New software could aid the impact of antibiotic in people

A computer programme has been designed which can quickly analyse bacterial DNA from a patient’s infection and predict which antibiotics will work, and which will fail because of drug resistance.
The software is having trials in three British hospitals to see whether it could help speed up diagnosis of drug-resistant infections and enable doctors to better target the prescription of antibiotics.
The Mykrobe Predictor software, developed by Zamin Iqbal and colleagues at the Wellcome Trust Centre for Human Genetics, University of Oxford, runs on a standard laptop or tablet without the need for any specialist expertise.
It can analyse the entire genetic code of a bacterium in under three minutes, once a bacterial sample has been cultured and its DNA sequenced.
A study on more than 4,500 retrospective patient samples, published in Nature Communications, shows the software accurately detects antibiotic resistance in two life-threatening bacterial infections: Staphylococcus aureus (one form of which causes MRSA) and TB.
Drug resistance poses a major threat to global health and could mean serious and life-threatening infections become impossible to treat. As with other species, bacteria are constantly evolving through changes in their DNA. Some of these make them resistant to certain drugs, meaning they are more likely to survive and pass on their resistant traits to other bacteria.
One of the best ways to prevent the spread of resistant bacteria is to make sure patients with an infection are treated quickly with the right type of antibiotic.
However, to find out which particular strain of bacteria is causing a patient’s infection and which drugs it is resistant to, doctors must carry out drug susceptibility testing, where different antibiotics are applied to the bacteria in a petri dish to see whether they kill it.
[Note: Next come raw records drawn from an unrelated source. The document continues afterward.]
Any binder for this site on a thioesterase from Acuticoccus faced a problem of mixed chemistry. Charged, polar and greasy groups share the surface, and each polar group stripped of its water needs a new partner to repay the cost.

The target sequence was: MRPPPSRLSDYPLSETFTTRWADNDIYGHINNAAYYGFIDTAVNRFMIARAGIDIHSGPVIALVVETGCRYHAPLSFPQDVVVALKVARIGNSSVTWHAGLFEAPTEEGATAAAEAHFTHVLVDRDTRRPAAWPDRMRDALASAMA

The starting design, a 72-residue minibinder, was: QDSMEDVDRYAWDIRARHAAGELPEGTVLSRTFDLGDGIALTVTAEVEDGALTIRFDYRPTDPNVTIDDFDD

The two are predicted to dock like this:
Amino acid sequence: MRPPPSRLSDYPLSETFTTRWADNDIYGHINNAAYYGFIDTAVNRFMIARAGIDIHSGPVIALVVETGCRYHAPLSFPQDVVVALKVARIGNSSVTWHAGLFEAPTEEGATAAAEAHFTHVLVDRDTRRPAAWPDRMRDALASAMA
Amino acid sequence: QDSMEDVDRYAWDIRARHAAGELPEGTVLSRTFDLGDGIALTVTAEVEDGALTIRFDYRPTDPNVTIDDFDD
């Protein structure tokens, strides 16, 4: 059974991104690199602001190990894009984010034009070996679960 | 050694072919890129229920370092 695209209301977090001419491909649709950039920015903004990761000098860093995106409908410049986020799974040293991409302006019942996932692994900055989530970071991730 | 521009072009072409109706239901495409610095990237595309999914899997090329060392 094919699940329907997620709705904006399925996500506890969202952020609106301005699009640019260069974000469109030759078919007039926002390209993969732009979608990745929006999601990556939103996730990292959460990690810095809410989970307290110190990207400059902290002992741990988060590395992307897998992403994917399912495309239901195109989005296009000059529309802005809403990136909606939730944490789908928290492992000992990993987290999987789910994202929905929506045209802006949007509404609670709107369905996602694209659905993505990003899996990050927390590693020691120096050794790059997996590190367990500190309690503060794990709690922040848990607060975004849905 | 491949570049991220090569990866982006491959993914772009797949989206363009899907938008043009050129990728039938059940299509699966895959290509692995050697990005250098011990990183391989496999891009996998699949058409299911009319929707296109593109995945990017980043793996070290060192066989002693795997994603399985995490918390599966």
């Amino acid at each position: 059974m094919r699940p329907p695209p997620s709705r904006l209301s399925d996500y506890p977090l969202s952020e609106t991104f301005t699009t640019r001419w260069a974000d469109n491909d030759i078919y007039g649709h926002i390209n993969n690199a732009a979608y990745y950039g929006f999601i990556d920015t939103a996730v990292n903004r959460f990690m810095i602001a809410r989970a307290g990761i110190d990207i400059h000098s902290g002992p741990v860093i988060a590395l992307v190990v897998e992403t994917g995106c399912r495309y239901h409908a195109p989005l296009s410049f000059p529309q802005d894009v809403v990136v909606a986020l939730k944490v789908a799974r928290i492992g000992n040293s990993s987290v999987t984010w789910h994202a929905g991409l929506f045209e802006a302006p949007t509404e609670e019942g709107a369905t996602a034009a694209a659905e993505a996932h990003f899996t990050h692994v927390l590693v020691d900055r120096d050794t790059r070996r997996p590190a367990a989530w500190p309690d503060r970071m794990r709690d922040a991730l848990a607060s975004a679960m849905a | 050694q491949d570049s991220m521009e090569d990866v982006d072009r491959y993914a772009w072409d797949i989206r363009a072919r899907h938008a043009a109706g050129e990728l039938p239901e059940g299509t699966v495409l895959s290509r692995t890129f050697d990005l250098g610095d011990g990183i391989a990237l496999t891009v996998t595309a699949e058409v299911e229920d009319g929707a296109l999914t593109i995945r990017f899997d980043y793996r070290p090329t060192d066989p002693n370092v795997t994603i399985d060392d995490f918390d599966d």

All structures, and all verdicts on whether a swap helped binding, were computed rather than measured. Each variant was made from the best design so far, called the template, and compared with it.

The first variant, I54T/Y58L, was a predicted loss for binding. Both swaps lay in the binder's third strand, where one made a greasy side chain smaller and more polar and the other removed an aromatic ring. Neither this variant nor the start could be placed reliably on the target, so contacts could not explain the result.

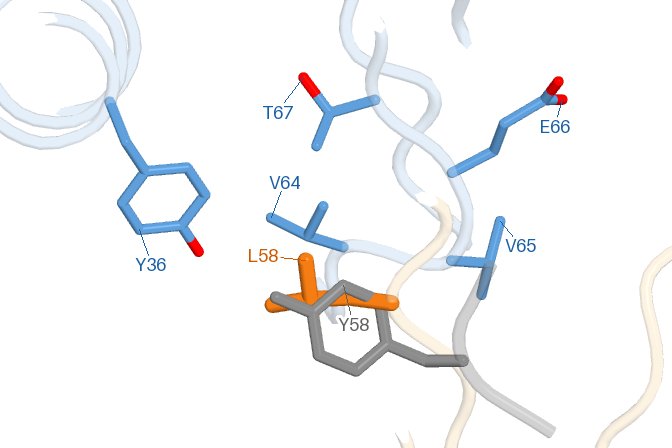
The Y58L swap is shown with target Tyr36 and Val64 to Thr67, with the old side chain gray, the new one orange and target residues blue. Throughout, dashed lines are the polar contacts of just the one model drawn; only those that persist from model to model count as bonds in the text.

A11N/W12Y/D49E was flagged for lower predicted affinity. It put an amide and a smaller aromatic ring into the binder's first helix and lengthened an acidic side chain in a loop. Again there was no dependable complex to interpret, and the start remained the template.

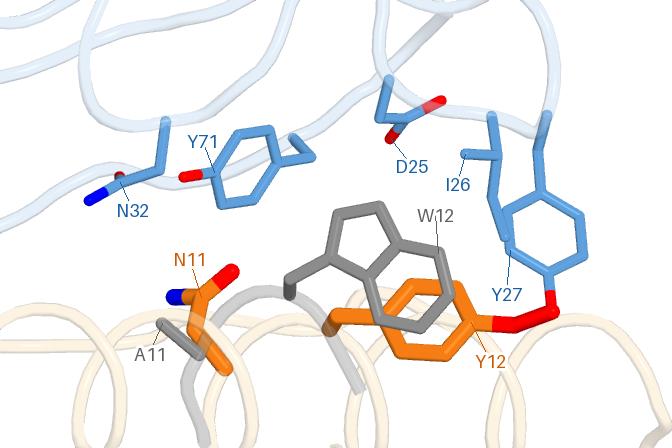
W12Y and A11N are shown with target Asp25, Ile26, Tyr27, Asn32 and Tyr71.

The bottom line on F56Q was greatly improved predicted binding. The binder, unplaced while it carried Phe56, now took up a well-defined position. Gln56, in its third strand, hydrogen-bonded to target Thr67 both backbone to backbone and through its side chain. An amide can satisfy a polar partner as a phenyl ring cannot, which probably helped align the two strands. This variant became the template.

This process can take days, or even months for slow-growing infections like TB.
Scientists believe they could obtain the same information much faster by looking directly at the DNA sequence of the bacterium for mutations that are known to cause resistance.
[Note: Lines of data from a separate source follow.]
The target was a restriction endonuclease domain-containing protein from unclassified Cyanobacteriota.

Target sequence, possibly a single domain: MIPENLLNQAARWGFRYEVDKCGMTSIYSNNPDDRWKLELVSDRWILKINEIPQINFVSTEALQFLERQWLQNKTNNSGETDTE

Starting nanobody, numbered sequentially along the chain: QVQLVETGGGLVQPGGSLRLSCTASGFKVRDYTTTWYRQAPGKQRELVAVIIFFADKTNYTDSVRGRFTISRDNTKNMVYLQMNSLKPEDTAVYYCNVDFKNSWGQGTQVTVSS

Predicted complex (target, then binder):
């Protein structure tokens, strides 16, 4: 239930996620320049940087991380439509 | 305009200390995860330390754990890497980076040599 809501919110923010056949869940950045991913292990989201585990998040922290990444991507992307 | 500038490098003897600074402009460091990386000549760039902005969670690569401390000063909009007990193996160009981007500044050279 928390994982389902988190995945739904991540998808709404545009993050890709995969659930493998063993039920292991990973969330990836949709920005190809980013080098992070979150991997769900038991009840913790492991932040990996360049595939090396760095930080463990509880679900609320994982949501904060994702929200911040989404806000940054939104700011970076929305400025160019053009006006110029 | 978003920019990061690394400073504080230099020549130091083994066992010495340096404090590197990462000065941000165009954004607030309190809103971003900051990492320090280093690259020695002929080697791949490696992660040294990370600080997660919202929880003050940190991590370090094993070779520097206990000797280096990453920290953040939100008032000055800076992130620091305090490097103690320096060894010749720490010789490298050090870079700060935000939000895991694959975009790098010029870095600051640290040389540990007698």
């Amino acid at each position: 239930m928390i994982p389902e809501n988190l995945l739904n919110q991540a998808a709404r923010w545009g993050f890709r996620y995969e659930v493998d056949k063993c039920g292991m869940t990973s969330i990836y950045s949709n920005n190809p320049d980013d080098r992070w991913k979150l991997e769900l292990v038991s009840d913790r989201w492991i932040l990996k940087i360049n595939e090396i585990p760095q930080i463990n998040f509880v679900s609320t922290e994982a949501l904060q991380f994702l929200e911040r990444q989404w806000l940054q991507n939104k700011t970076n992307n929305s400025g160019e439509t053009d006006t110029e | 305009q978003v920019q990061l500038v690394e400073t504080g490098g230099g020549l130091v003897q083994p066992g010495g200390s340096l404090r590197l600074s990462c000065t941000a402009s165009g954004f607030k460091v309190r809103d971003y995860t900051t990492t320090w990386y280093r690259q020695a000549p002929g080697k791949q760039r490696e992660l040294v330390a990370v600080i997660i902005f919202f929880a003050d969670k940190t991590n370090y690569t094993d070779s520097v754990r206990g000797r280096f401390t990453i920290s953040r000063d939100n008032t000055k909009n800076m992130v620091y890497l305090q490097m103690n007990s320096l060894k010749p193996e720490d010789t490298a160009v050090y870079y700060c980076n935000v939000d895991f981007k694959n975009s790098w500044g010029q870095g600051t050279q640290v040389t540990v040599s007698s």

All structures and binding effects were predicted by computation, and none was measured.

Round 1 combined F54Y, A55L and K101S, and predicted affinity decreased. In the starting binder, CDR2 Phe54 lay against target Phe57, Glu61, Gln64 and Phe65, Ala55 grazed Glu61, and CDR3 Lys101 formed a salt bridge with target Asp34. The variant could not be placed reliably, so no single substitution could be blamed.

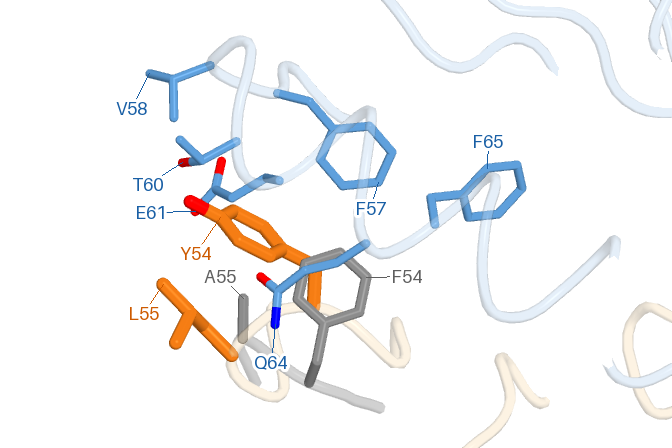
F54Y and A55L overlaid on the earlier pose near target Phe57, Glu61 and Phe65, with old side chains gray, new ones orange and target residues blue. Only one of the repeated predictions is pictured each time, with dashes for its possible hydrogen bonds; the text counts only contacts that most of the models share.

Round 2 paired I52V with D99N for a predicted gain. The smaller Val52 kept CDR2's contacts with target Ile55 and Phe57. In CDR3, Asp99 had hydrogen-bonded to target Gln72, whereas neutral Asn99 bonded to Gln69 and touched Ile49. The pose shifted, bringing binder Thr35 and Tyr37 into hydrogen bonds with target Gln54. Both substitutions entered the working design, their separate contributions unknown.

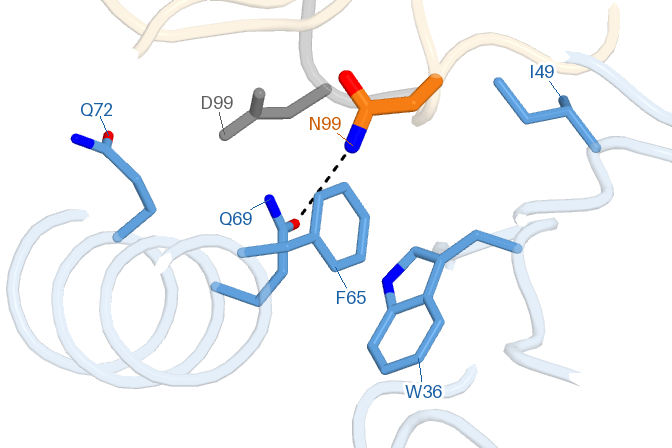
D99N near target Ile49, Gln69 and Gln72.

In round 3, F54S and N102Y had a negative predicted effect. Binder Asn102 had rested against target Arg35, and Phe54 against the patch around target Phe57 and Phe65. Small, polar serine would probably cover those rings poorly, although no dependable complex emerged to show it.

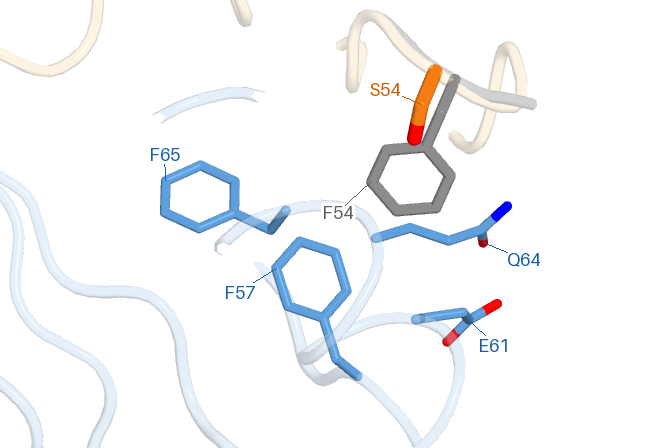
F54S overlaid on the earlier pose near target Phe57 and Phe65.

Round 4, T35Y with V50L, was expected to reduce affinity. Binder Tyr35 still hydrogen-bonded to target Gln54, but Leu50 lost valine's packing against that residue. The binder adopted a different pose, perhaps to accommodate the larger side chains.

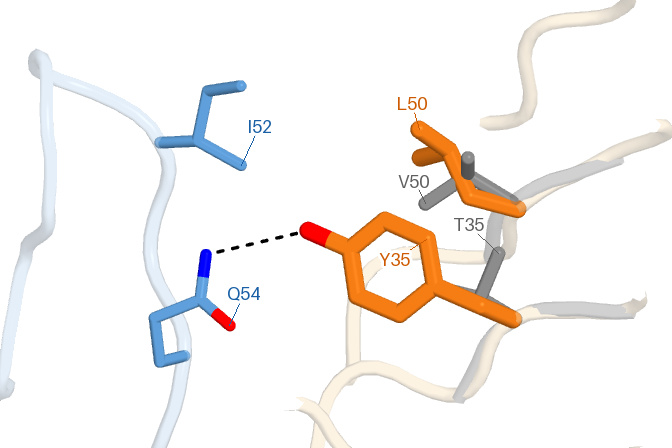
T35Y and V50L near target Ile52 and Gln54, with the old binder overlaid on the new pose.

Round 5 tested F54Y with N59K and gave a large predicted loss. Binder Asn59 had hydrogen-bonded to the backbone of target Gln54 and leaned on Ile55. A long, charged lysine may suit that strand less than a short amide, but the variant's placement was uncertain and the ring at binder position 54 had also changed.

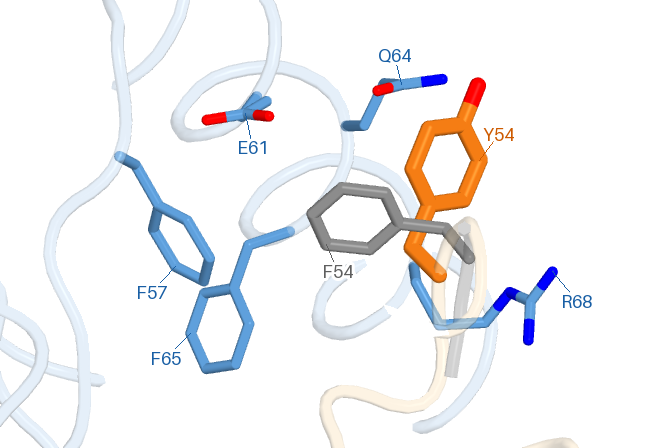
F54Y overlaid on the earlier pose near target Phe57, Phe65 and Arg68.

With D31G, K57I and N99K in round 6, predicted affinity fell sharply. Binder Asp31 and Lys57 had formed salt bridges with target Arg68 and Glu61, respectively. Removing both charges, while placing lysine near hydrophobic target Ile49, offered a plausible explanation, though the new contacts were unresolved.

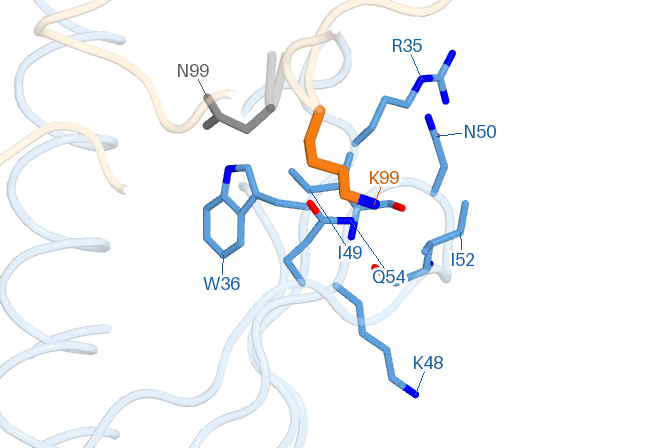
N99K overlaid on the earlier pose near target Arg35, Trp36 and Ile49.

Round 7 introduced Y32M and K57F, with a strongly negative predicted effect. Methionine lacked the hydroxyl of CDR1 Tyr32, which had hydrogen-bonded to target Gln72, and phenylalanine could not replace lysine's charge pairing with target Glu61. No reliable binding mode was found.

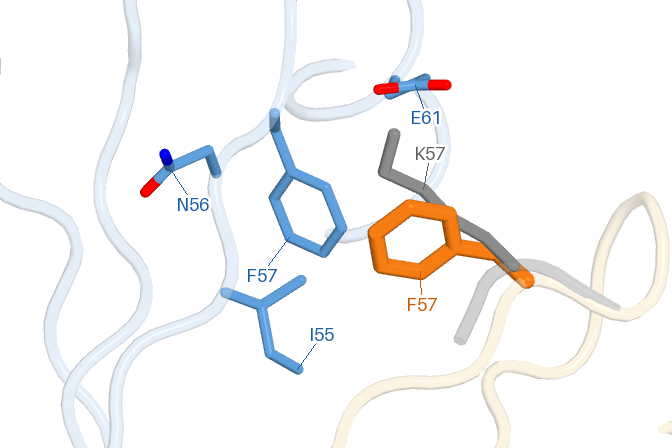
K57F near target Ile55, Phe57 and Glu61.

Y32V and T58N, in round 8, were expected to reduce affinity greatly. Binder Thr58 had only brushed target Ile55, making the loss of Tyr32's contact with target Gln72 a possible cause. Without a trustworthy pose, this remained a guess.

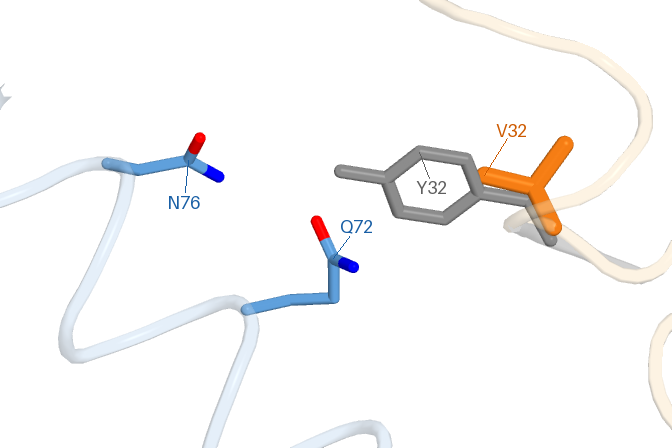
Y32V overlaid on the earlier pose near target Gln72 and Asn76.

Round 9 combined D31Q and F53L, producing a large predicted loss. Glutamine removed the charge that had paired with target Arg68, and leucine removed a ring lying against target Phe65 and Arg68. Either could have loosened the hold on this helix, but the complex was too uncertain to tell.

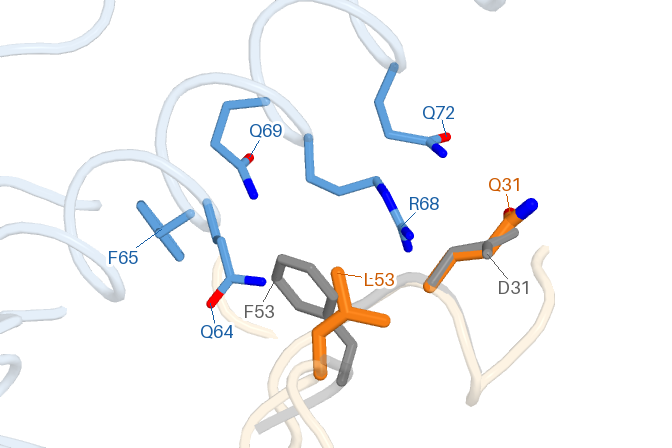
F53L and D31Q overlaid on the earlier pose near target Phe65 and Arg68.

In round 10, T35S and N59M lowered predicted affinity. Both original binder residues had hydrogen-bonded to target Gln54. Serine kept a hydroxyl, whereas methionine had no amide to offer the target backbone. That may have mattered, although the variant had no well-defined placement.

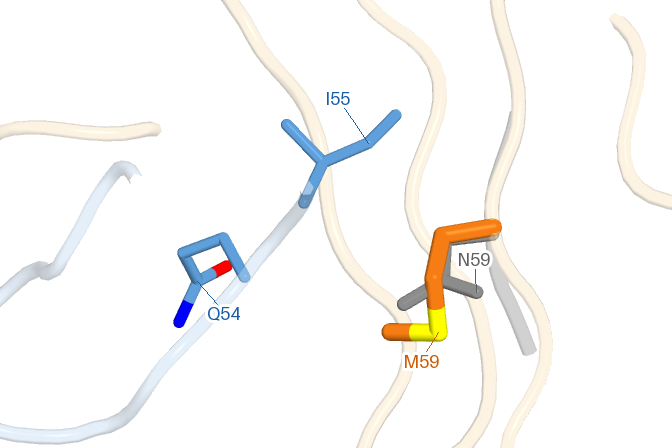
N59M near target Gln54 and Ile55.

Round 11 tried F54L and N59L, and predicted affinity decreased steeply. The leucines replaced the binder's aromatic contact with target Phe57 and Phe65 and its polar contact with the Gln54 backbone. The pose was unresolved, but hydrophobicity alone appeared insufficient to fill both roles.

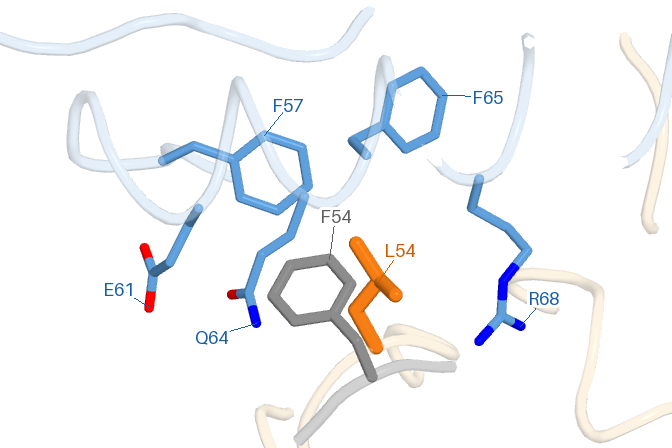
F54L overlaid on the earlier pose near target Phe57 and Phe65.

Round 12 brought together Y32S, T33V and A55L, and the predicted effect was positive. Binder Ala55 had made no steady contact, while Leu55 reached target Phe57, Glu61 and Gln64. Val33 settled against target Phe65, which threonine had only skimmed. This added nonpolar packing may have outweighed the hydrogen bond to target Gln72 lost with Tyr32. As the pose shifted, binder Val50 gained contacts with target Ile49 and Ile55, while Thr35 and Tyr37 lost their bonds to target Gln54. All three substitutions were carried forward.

However, the interpretation of genetic information often requires a large amount of computing power and the expertise of specialist bio-informaticians.
The software streamlines this process by automating genome analysis, cross-checking the bacterium’s DNA sequence with previous strains to look for resistance-causing mutations and presenting information about the bacteria in an easy-to-understand format.
It was able to detect resistance to the five first-line antibiotics in more than 99% of Staphylococcus aureus cases, matching the performance of traditional drug sensitivity testing.
For TB, where the genetic basis for drug resistance is less well understood, it still matched the performance of current DNA tests (which look at snippets of DNA, but not the whole sequence), detecting 82.6% of resistant infections around five to 16 weeks faster than traditional drug susceptibility testing.
Dr Iqbal, senior author of the paper, said: “Our software manages data quickly and presents the results to doctors and nurses in ways that are easy to understand, so they can instinctively use them to make better treatment decisions.”